*EXERCISE DETAILS*: The lines to copy are those in the records below that hold the word "present".

======== DATA FOR PROCESSING ========

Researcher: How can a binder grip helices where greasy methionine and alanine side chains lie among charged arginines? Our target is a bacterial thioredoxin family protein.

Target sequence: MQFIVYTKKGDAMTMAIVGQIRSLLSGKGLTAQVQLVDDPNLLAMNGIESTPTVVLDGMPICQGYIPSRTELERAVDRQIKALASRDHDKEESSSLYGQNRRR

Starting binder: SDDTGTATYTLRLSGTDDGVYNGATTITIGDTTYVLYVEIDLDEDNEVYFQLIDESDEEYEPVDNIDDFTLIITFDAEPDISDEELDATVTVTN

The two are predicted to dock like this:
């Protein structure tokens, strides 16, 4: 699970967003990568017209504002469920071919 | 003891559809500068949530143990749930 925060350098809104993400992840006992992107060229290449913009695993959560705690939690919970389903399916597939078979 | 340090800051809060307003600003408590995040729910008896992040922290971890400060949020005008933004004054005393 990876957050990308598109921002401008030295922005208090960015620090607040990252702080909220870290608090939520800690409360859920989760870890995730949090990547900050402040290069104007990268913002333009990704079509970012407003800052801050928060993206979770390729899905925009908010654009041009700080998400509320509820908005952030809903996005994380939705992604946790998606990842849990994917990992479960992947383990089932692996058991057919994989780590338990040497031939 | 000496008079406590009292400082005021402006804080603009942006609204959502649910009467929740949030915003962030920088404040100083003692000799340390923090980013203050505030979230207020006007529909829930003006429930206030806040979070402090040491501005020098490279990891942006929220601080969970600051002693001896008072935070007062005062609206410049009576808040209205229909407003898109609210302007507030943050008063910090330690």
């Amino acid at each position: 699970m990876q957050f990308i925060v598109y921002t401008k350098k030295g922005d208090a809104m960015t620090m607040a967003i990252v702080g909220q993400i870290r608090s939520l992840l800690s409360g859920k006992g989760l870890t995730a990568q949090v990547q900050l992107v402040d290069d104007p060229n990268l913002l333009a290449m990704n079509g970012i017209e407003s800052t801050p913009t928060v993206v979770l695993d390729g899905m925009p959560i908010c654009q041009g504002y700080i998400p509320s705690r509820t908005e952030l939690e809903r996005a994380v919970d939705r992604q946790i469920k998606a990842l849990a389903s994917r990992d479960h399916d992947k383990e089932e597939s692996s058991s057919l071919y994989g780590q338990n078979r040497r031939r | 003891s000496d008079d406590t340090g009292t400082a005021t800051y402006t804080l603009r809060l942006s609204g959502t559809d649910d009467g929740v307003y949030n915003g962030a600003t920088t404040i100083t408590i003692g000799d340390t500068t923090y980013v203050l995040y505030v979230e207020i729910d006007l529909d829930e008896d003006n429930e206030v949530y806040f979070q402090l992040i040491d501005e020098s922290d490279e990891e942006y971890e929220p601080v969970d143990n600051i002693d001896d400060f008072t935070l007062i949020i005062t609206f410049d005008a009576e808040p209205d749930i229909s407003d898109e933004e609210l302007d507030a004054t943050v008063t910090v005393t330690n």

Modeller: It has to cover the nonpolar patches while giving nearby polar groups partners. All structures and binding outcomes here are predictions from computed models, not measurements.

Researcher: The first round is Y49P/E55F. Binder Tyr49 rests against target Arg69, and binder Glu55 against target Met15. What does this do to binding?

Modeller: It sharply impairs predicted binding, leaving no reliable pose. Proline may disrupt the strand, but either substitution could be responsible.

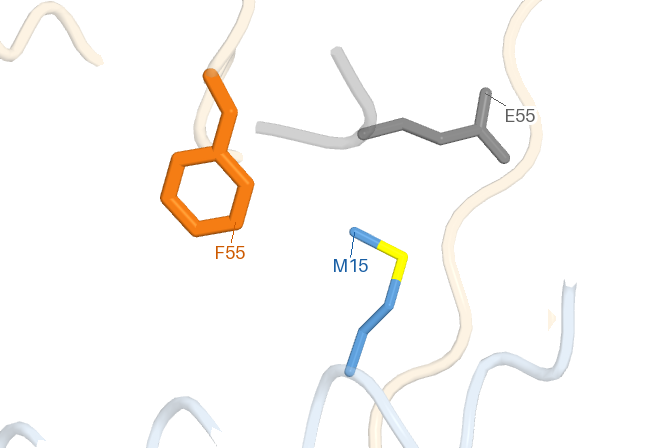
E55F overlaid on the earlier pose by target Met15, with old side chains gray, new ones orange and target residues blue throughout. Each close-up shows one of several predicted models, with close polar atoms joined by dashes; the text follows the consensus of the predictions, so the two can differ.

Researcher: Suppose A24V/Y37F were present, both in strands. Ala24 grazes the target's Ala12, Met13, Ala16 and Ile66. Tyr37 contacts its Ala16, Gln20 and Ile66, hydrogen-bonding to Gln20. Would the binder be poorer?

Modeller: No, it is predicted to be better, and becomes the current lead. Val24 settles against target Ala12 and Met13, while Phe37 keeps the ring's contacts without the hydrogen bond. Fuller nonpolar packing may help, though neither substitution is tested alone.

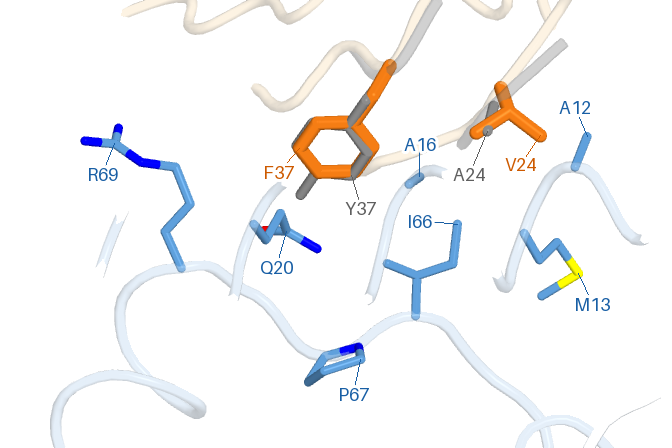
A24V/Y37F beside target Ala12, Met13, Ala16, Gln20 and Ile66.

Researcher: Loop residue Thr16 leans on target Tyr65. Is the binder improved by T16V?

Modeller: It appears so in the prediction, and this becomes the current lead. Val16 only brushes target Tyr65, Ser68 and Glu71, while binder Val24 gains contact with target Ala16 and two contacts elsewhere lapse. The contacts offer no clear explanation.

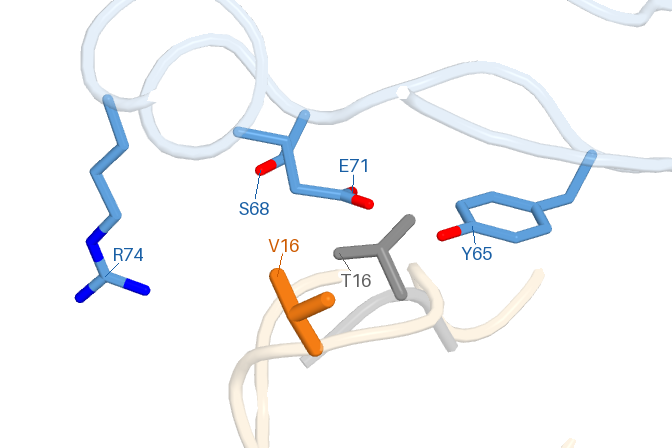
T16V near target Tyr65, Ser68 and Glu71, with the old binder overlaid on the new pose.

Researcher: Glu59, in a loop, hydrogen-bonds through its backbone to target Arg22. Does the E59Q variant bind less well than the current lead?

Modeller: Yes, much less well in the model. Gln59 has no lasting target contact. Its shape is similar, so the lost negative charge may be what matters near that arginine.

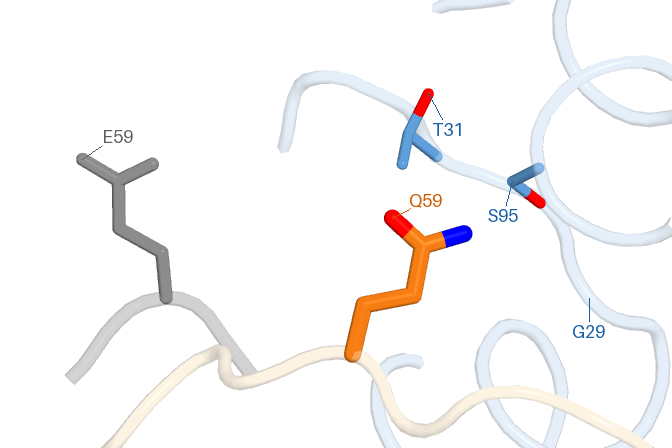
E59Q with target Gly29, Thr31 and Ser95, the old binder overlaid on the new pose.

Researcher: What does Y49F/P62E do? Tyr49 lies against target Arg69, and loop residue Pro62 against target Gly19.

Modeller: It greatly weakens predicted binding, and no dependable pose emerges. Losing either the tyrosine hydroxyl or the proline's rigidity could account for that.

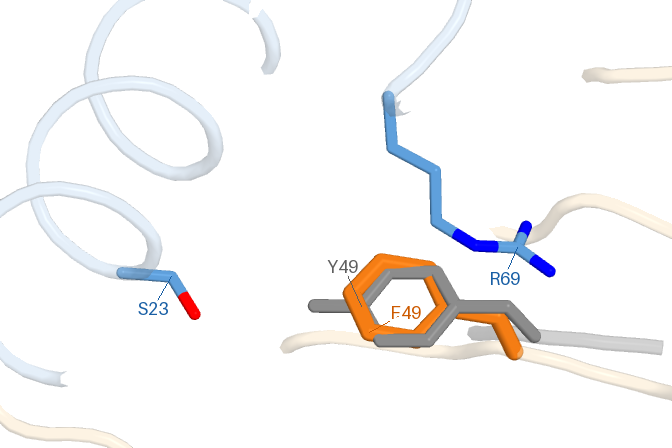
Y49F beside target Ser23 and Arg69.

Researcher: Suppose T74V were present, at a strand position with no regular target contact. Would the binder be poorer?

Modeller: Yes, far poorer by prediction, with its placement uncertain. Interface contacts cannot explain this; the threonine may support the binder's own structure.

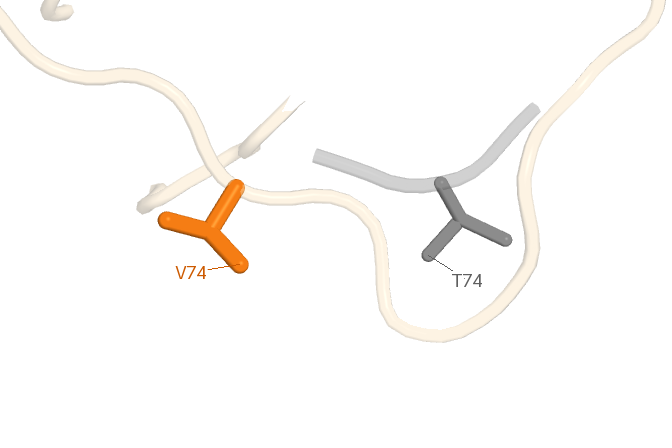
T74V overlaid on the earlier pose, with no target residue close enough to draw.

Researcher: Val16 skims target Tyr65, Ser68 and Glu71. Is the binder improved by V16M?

========

*SOLUTION TO THIS EXERCISE*:
Researcher: Suppose A24V/Y37F were present, both in strands. Ala24 grazes the target's Ala12, Met13, Ala16 and Ile66. Tyr37 contacts its Ala16, Gln20 and Ile66, hydrogen-bonding to Gln20. Would the binder be poorer?
Researcher: Suppose T74V were present, at a strand position with no regular target contact. Would the binder be poorer?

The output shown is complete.